With five divisional games on the docket, the Packers can no longer afford to play that kind of defense. If they want to have a home game at Lambeau Field in January, they are going to have to learn to step on the throats of their opponents.
Starting with the Lions.
The Packers won the Super Bowl in 2010 as the most injured team in the NFL.
They will probably be in the same position should they win the Lombardi Trophy again in February. The injury situation this time around is even worse, it can be argued, and the defense in particular has been hard hit.
Thanks to a "restocking of the cabinet" by Ted Thompson in the NFL Draft this past April, the future appears bright for the Packers. Their young players are getting playing time sooner than expected and some, like rookie Casey Hayward, have been playing very well.
Still the Packers cannot afford to lose anyone else for an extended period of time, most notably their quarterback. The "next man up" philosophy has served them well so far, but a team can only take so much.
Thanks to a leaky offensive line, the Lions will need to be on their heels against a Packers defense that thrives on forcing turnovers.
Even without Clay Matthews, the Packers young secondary has shown a nose for finding the football. If the linebackers and defensive line can continually establish pressure on Stafford, then the Lions quarterback will be forced into making some bad decisions.
He's no Jay Cutler, but Stafford still has a habit of making some bad throws judged by his eight interceptions so far on the season.
The Packers also could knock the ball out of Leshoure's hands. He's fumbled twice this season and being a young running back, he's going to make some mistakes.
The key for the Packers is being the catalyst for those mistakes.
Remember what I said earlier about Capers being soft on defense once the Packers built a comfortable lead?
Well, the same goes for McCarthy and the offense.

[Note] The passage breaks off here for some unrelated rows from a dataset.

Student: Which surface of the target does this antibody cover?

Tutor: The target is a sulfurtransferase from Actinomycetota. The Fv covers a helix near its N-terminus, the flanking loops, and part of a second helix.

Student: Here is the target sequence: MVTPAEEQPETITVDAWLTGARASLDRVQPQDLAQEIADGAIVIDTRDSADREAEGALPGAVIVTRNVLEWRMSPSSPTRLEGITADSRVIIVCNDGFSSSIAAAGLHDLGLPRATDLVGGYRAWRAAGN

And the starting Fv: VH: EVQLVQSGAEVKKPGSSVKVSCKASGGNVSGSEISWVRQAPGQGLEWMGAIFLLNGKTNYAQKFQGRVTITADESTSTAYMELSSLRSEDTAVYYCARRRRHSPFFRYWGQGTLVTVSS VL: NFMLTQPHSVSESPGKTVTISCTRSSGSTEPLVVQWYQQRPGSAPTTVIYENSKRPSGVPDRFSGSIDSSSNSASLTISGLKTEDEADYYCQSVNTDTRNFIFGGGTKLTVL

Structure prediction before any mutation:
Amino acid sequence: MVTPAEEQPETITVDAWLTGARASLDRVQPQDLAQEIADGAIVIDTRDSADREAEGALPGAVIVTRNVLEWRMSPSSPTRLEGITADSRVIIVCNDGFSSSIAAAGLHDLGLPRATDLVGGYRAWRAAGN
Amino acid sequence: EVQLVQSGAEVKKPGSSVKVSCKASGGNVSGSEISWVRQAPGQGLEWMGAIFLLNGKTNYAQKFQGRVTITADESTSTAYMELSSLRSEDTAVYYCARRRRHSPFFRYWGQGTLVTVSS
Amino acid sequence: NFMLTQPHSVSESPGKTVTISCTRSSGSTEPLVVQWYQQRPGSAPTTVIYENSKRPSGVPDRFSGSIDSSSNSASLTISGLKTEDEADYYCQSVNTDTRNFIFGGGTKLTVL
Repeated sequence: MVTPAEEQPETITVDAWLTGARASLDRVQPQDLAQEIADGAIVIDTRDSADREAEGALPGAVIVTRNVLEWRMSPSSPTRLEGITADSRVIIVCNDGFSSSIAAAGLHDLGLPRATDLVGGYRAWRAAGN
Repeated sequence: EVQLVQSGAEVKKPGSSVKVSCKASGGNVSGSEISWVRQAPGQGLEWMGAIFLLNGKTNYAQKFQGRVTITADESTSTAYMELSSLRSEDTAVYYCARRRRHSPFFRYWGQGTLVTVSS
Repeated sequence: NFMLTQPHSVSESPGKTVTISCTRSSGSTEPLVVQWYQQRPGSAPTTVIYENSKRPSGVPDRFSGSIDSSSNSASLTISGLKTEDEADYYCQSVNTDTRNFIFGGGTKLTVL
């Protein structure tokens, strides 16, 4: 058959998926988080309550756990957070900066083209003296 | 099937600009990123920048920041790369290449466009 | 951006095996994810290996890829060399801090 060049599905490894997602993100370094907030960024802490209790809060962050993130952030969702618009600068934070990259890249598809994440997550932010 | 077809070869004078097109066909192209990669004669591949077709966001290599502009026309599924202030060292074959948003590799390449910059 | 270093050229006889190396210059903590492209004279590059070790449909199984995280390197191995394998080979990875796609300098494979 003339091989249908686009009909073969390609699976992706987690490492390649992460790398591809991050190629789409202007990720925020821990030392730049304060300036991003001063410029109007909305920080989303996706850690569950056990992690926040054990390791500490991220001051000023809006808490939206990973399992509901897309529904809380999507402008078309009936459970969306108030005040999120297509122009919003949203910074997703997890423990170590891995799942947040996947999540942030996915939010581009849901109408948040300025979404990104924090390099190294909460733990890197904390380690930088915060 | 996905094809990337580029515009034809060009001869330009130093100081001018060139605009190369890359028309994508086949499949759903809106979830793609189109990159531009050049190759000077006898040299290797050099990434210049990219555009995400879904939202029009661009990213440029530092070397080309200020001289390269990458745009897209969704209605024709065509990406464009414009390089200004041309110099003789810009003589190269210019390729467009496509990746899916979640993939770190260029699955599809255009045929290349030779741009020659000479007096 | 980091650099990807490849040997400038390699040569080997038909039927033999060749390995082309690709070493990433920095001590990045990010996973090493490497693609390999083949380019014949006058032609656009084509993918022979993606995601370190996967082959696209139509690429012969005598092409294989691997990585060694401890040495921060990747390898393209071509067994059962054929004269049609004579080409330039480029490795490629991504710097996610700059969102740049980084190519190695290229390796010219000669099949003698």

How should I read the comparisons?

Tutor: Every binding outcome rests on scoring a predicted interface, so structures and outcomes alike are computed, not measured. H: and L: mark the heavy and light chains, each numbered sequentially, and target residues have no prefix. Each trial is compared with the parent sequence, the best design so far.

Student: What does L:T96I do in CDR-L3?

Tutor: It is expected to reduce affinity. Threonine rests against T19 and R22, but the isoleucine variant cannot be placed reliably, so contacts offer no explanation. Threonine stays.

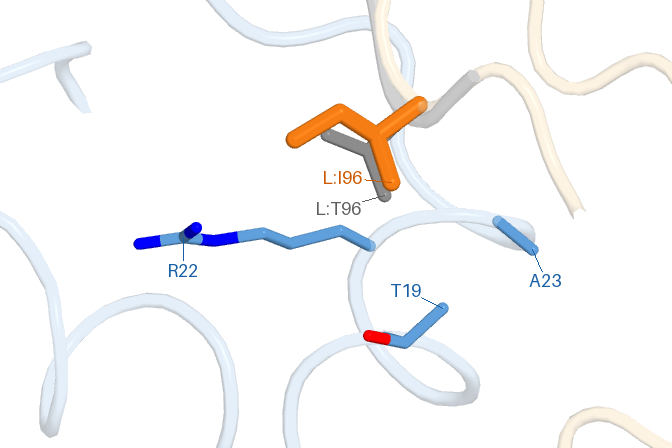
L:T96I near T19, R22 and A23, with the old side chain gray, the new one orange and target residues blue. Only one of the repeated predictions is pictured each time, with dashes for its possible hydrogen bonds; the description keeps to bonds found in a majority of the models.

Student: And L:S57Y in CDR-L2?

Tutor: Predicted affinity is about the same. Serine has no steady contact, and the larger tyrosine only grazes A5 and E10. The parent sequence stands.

The Packers have tendency to go conservative on offense when they get up by just a little more than seven points. They go either exclusively to the run or McCarthy goes to a dink and dunk offense instead of letting his MVP quarterback drive the ball right down the opponent's throat.
The Packers want to serve notice that the NFC North still belongs to them and there is no better way than blowing out their divisional rivals.